Just take a minute to count to 100. I mean, seriously: 100 days in a row!
Am I glad I did it? Is it worth it? Should you do it? What did I get out of it? Any surprises? Short answers: yes, yes, yes, so much I can offer you only a partial list, and surprise at the end.
What I Got Out Of The 100 Day Project, a partial list:
Even a 5-minute sketch is better than no creative work that day. And, no matter how disappointing that sketch might be, I’m more primed to do satisfying work the next day than if I’d skipped a day and not sketched at all. Any creative work is better than no creative work.
I’m sorry to say, that malaise, disappointment, perfectionism, dread, and procrastination still hound me. However, I now know that this is a normal part of the creative process, and daily practice has taught me to abide these negative feelings. The bad feelings do not mean the work is bad. And, at least 50% of the time, after a few days of abiding malaise and creating anyway, I came out of it with new ideas, better ideas, renewed conviction and energy.
The only way to get motivated is to do the work. It’s annoying but true. The feelings of motivation and determination return only when I start to work. I know, cart before the horse and all that. Just go, start, do, and the feeling of motivation will come. Usually. If it doesn’t, well, give it five minutes and go about the rest of your day and come back tomorrow.

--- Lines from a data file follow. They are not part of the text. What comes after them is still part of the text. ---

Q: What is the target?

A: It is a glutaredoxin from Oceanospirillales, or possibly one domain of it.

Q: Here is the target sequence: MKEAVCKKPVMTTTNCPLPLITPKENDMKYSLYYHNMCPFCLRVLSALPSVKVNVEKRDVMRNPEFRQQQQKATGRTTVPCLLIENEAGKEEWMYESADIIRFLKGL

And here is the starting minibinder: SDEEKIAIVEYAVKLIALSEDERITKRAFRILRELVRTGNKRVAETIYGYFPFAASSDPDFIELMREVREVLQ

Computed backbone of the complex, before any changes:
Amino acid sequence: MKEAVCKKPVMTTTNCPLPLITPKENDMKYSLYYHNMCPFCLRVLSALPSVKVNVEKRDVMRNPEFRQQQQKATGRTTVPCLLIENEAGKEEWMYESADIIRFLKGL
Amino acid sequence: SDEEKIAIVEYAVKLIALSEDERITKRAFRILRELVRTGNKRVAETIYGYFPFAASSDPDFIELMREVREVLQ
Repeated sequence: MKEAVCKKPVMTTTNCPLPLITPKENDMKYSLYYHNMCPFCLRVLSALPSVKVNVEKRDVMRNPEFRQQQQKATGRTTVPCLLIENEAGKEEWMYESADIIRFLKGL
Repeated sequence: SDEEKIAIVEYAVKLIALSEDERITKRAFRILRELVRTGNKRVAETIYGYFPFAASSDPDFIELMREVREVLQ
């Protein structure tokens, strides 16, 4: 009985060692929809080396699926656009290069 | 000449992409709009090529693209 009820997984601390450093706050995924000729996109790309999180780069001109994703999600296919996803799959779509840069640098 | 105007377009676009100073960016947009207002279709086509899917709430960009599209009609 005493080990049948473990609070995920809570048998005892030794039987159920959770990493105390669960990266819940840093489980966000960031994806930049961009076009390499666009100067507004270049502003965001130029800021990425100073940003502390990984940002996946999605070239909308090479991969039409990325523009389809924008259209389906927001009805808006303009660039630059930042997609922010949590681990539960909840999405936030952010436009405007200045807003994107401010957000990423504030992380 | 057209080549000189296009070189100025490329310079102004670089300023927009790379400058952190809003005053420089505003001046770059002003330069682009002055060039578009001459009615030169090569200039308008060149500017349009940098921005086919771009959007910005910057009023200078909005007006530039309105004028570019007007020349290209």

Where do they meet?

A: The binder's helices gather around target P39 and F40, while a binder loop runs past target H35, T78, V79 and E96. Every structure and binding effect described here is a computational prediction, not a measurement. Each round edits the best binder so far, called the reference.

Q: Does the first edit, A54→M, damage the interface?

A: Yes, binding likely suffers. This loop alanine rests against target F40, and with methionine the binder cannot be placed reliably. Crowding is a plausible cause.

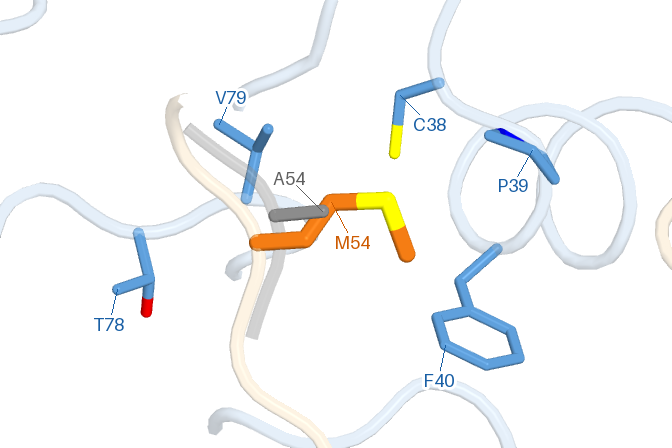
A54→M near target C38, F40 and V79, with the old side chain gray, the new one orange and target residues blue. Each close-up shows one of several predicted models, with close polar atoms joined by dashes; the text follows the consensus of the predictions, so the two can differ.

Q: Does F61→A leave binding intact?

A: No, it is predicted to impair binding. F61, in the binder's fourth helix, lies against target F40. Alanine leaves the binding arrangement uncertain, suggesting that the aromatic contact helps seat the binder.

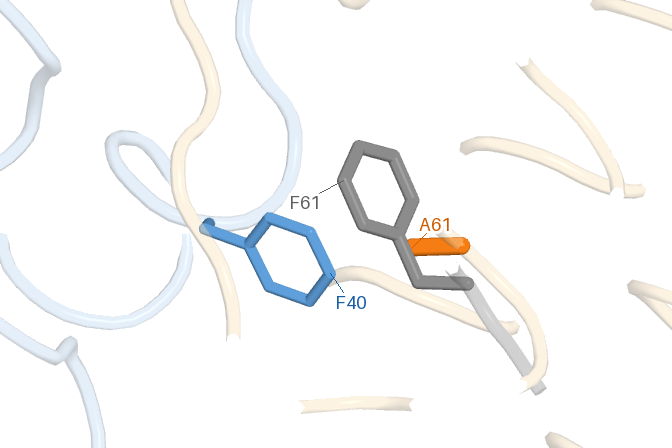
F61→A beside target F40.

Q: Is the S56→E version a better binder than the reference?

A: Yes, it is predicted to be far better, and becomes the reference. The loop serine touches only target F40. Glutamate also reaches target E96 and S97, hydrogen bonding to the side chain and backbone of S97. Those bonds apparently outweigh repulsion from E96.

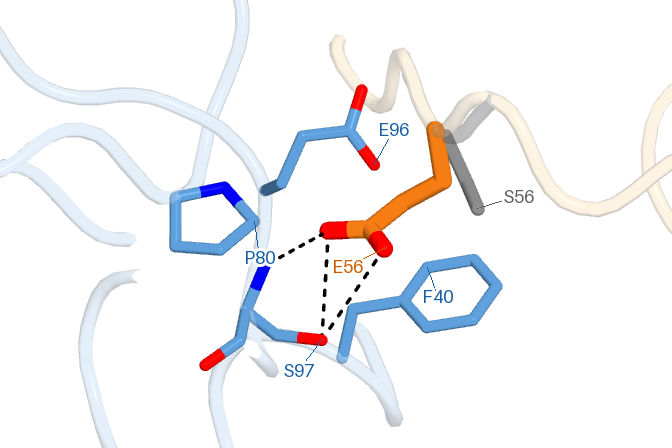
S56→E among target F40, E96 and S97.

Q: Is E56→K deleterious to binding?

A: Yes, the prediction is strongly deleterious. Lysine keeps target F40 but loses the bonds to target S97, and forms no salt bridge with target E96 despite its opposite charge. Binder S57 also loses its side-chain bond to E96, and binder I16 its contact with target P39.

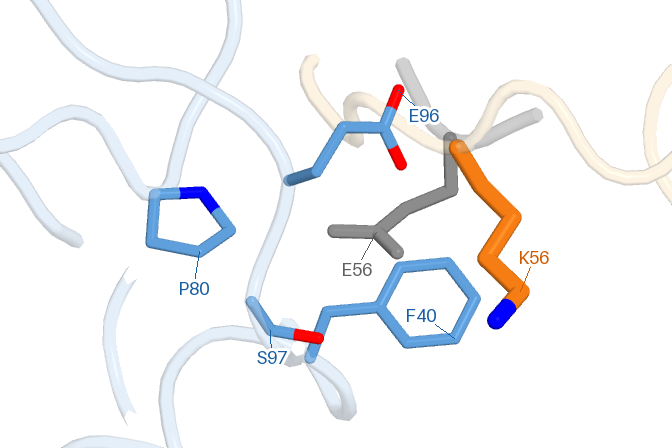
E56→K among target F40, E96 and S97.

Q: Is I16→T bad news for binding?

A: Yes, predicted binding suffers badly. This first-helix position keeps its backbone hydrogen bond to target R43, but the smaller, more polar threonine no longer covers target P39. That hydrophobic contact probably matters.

Even if I skip half of the days of the challenge, I’ll have 50 sketches I didn’t have before. But I probably won’t skip half the days because once I get started, I don’t want to quit. GETTING STARTED IS ALWAYS THE HARDEST PART! Way harder than sticking with it.
And so, so much more. But that’s what I’ve got to share for now. But, THE SURPRISE:
You can do this–no matter WHAT is going on in your life. I know. Trust me.

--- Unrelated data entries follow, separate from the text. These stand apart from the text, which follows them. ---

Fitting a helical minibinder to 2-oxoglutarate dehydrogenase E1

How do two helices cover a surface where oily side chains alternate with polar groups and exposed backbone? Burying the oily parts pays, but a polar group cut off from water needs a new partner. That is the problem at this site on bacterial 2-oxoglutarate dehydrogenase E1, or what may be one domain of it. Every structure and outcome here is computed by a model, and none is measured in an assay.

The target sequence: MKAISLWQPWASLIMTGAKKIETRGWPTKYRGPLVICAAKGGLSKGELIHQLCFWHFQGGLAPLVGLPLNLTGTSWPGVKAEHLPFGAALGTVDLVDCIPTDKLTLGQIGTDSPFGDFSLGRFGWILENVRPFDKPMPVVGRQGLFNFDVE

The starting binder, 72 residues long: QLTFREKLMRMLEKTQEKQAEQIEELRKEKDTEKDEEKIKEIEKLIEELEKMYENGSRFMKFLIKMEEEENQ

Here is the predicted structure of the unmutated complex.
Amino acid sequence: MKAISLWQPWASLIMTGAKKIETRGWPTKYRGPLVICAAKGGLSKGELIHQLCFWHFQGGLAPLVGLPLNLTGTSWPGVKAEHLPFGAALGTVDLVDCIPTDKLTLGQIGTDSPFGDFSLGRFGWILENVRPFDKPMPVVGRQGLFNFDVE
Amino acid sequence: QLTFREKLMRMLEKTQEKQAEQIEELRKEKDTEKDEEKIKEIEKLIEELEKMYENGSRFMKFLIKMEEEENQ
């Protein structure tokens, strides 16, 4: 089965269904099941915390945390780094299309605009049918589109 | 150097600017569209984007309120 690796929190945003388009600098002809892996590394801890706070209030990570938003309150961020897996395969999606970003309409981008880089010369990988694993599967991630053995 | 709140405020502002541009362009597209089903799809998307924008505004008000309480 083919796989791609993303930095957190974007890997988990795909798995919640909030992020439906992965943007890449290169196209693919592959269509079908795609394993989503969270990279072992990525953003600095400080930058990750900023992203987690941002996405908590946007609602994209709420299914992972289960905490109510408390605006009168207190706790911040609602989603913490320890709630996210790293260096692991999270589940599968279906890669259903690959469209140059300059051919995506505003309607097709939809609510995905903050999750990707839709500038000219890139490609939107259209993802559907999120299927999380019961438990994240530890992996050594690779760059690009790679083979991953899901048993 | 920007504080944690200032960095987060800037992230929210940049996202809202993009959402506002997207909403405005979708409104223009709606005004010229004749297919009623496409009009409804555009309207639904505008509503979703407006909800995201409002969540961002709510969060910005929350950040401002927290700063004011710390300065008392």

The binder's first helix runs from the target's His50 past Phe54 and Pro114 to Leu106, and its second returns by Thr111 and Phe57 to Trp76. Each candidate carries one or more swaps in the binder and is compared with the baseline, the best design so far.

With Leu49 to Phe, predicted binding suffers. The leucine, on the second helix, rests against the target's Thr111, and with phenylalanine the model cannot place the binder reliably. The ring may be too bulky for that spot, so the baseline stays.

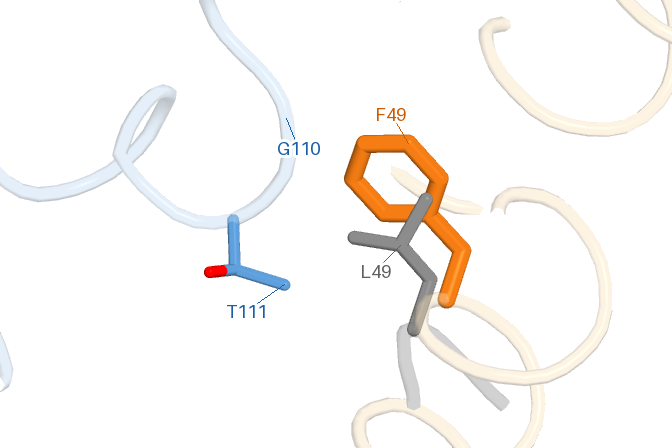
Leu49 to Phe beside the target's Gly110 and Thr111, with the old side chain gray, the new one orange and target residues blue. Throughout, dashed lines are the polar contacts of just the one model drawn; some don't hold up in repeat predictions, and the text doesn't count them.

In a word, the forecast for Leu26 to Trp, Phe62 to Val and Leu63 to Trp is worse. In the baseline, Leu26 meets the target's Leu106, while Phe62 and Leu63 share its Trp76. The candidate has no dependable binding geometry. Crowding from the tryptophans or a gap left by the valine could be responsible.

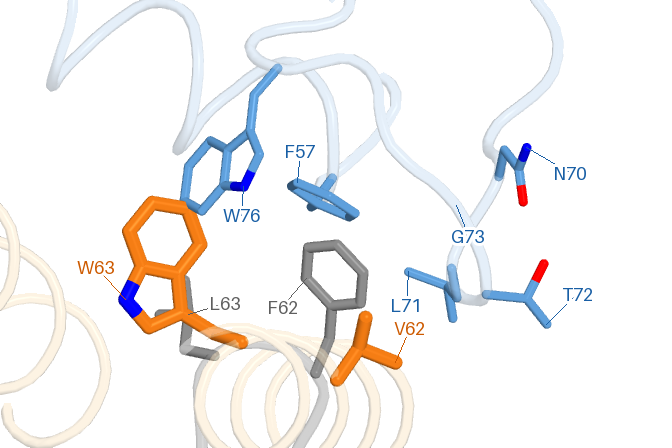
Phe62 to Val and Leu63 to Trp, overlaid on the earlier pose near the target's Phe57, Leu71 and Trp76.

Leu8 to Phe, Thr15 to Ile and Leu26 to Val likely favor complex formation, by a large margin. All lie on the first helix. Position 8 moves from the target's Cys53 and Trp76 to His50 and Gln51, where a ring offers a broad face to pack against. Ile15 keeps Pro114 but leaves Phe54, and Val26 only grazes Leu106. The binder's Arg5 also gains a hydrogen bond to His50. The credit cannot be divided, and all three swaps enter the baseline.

My 80-year-old mother broke her wrist (crushed it to pieces, really), moved in with us overnight, left everything familiar behind, and had to have surgery the day this challenge started. I sat in the surgeon’s waiting room, fretting about anesthesia and her recovery and wondering if I should bother doing the 100 day project this year. But, I pulled out my sketchbook and started anyway.

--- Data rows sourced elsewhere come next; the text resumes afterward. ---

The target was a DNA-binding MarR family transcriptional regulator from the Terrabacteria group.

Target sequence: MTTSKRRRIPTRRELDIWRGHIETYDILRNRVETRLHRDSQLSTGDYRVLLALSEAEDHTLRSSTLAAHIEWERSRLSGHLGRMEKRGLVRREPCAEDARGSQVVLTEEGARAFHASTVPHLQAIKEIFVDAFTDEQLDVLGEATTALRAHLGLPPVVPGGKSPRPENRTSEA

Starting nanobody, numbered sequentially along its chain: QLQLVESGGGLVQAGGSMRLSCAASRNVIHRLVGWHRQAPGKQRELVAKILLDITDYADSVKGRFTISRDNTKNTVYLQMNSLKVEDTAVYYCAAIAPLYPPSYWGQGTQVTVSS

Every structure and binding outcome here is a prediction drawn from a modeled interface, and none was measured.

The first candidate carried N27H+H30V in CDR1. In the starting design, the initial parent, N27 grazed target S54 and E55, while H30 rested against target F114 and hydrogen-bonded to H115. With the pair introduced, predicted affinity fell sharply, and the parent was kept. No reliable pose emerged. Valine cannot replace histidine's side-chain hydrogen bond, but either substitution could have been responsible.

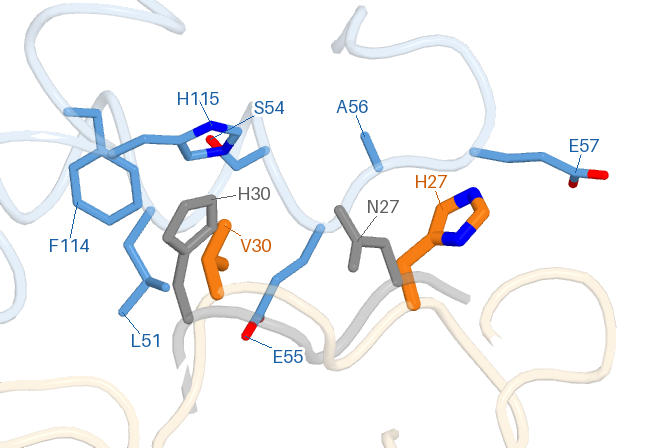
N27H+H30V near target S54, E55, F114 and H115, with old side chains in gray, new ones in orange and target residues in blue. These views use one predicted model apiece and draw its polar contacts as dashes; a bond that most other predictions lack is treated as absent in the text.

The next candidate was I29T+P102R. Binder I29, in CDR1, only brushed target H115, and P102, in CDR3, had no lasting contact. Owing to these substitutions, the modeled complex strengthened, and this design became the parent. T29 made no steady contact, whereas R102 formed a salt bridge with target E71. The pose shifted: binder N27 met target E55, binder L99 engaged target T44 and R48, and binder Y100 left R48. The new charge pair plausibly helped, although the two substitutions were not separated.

My mom with the wrist of her dominant hand broken, filled with screws and plates and stitches and surrounded in a heavy cast; my mom more tired than she could admit, probably in pain, and surely bewildered by the upheaval of her whole life; my mom, suddenly unable to shower, drive, cook, or style her hair, did the challenge.
She did the challenge!
She drew tiny pencil and ink sketches every day for 100 days with her non-dominant hand!
I watched her the very first day, and the fingers of her non-dominant hand cramped so fiercely that two of them stuck straight out. She kept inking in her drawing anyway. Those of us lucky enough to watch this process can tell you that 100 days later, she has two sketchbooks full of lovely, thoughtful drawings. Truly remarkable.
The take away: if you’re having a hard time with your daily practice, tie your dominant hand up in a sling and try doing your practice with the other hand.
Puts things in perspective. You can do this … with one hand tied behind your back … because it matters, your vision matters, your voice matters, and creative work is your path to expression and helping bring light and love and joy and acceptance into this world.
Good luck, and thank you–as always–for reading my blog posts and following my creative efforts for Carrot Condo.